AIM OF THE EXERCISE ->
After locating the line with "Changing R to" below, output it and each following line exactly, stopping after the line with "D to I at position 54, overlaid". No pictures.

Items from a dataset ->
--------------------------------
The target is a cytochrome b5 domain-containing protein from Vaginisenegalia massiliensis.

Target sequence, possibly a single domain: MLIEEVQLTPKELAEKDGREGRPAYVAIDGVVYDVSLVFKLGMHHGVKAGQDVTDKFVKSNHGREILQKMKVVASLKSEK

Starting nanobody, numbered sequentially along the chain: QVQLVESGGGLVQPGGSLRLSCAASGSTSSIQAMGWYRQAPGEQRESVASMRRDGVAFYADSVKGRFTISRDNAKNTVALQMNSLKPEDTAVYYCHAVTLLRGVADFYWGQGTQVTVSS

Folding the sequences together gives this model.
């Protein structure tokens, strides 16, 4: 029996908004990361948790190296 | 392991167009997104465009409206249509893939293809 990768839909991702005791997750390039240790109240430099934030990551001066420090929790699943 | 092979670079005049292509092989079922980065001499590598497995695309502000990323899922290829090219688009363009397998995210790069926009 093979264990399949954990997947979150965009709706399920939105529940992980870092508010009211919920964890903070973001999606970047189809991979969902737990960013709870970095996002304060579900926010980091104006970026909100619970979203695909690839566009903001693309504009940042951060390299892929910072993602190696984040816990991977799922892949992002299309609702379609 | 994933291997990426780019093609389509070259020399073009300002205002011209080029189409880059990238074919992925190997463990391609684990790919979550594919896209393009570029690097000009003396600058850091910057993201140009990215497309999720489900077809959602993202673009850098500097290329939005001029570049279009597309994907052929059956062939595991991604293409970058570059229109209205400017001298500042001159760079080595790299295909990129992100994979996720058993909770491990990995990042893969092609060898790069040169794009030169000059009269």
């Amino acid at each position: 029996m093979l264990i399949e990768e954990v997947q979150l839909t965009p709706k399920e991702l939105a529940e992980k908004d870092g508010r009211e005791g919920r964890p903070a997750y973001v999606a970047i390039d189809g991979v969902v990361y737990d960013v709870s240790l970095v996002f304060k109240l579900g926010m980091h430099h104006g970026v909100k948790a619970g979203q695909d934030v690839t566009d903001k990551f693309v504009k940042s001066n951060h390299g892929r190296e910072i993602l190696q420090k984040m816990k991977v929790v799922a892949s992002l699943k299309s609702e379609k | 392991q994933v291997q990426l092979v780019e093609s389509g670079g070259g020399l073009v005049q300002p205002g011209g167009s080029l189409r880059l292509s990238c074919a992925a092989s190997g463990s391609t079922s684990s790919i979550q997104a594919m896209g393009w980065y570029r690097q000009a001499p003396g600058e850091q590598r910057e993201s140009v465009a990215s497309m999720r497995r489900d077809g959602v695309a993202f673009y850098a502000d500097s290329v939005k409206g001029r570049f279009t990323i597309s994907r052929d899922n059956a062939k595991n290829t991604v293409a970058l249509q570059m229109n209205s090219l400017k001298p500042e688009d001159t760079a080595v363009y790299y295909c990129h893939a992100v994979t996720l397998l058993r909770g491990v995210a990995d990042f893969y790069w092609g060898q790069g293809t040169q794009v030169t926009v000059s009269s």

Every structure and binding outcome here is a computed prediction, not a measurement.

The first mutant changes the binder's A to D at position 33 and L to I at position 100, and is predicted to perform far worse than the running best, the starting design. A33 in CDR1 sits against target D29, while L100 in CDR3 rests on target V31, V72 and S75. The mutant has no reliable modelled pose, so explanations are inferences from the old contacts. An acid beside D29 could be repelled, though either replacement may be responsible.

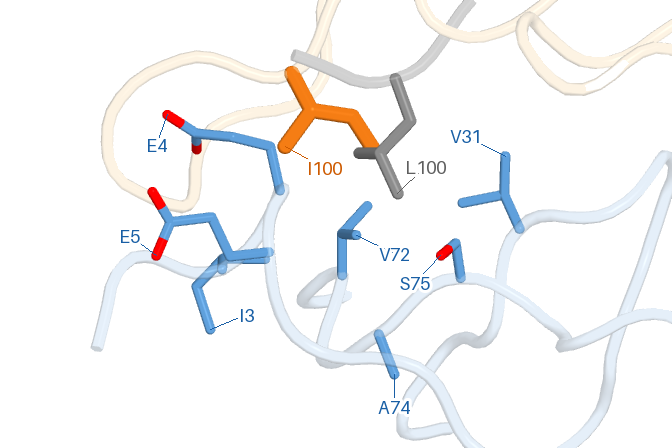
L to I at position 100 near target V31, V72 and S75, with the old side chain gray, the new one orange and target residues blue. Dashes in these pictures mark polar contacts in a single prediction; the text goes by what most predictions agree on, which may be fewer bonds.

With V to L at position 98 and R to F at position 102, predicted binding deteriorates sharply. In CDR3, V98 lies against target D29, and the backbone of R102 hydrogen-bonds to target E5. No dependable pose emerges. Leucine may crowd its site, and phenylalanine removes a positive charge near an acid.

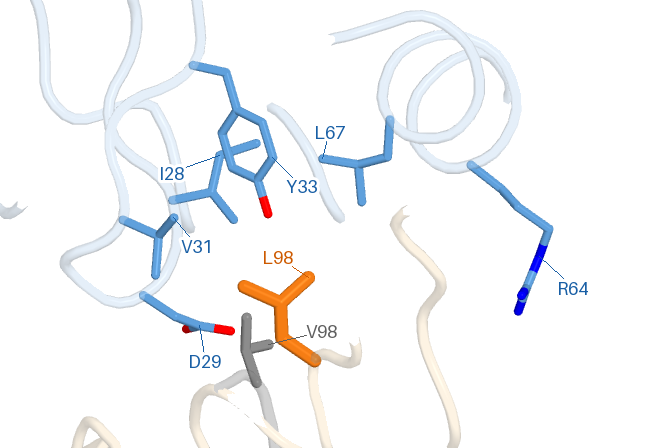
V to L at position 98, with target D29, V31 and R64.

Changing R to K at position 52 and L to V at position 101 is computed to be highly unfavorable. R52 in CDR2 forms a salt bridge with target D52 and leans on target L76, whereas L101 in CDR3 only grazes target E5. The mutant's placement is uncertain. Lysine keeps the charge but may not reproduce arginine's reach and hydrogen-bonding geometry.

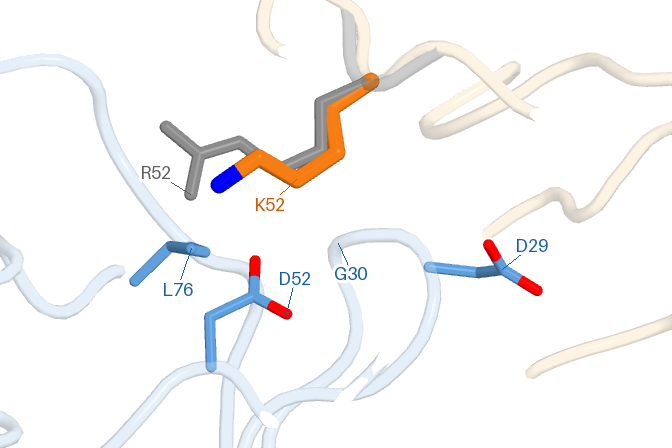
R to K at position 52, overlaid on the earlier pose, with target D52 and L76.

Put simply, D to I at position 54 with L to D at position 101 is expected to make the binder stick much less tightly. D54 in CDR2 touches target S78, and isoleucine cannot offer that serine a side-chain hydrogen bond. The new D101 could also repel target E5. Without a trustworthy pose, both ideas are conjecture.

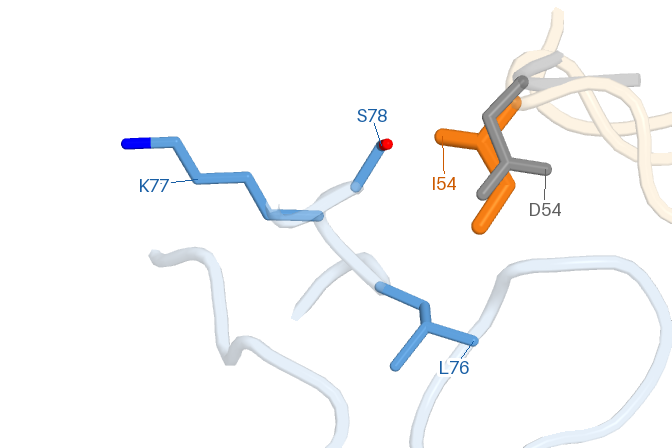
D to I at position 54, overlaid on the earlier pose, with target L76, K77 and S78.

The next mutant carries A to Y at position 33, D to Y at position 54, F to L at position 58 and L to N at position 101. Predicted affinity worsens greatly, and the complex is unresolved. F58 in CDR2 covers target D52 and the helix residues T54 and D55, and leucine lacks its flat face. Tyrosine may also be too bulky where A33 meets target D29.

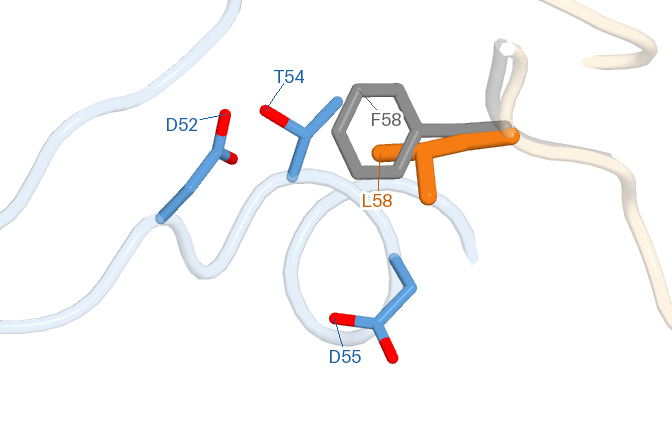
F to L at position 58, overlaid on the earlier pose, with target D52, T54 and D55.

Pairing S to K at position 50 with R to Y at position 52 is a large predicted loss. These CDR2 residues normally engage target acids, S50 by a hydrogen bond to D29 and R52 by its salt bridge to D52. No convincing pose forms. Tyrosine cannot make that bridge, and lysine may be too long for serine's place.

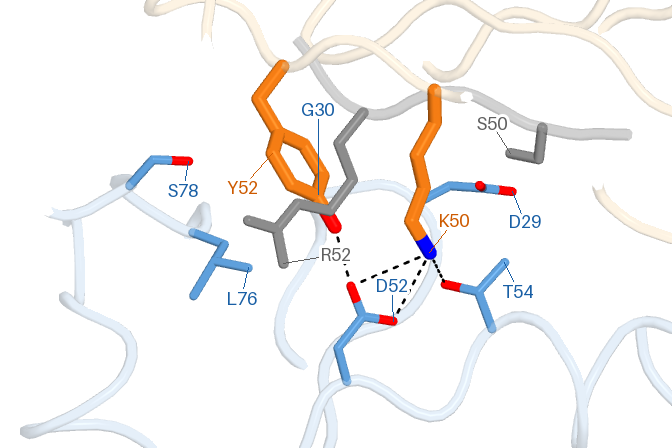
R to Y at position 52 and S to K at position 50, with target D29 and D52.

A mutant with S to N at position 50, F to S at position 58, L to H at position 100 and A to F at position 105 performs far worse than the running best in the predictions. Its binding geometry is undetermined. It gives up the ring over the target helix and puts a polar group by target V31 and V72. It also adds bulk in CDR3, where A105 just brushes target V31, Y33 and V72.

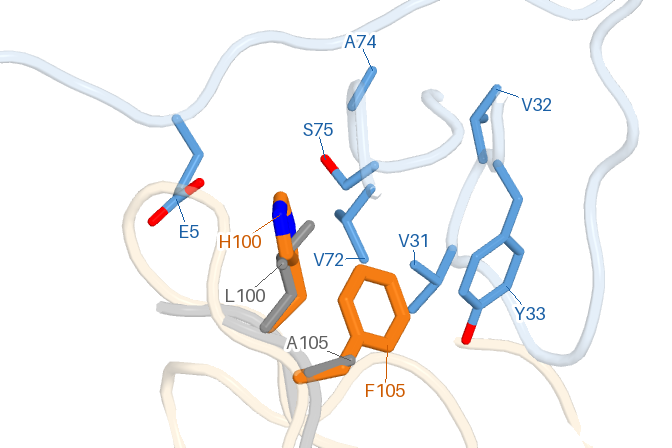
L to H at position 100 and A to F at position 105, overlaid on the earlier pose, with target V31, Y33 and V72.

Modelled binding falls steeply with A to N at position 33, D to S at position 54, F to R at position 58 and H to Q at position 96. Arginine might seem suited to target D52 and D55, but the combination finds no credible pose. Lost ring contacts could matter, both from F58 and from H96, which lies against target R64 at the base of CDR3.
--------------------------------
RESULT OF THE TASK ->
Changing R to K at position 52 and L to V at position 101 is computed to be highly unfavorable. R52 in CDR2 forms a salt bridge with target D52 and leans on target L76, whereas L101 in CDR3 only grazes target E5. The mutant's placement is uncertain. Lysine keeps the charge but may not reproduce arginine's reach and hydrogen-bonding geometry.

R to K at position 52, overlaid on the earlier pose, with target D52 and L76.

Put simply, D to I at position 54 with L to D at position 101 is expected to make the binder stick much less tightly. D54 in CDR2 touches target S78, and isoleucine cannot offer that serine a side-chain hydrogen bond. The new D101 could also repel target E5. Without a trustworthy pose, both ideas are conjecture.

D to I at position 54, overlaid on the earlier pose, with target L76, K77 and S78.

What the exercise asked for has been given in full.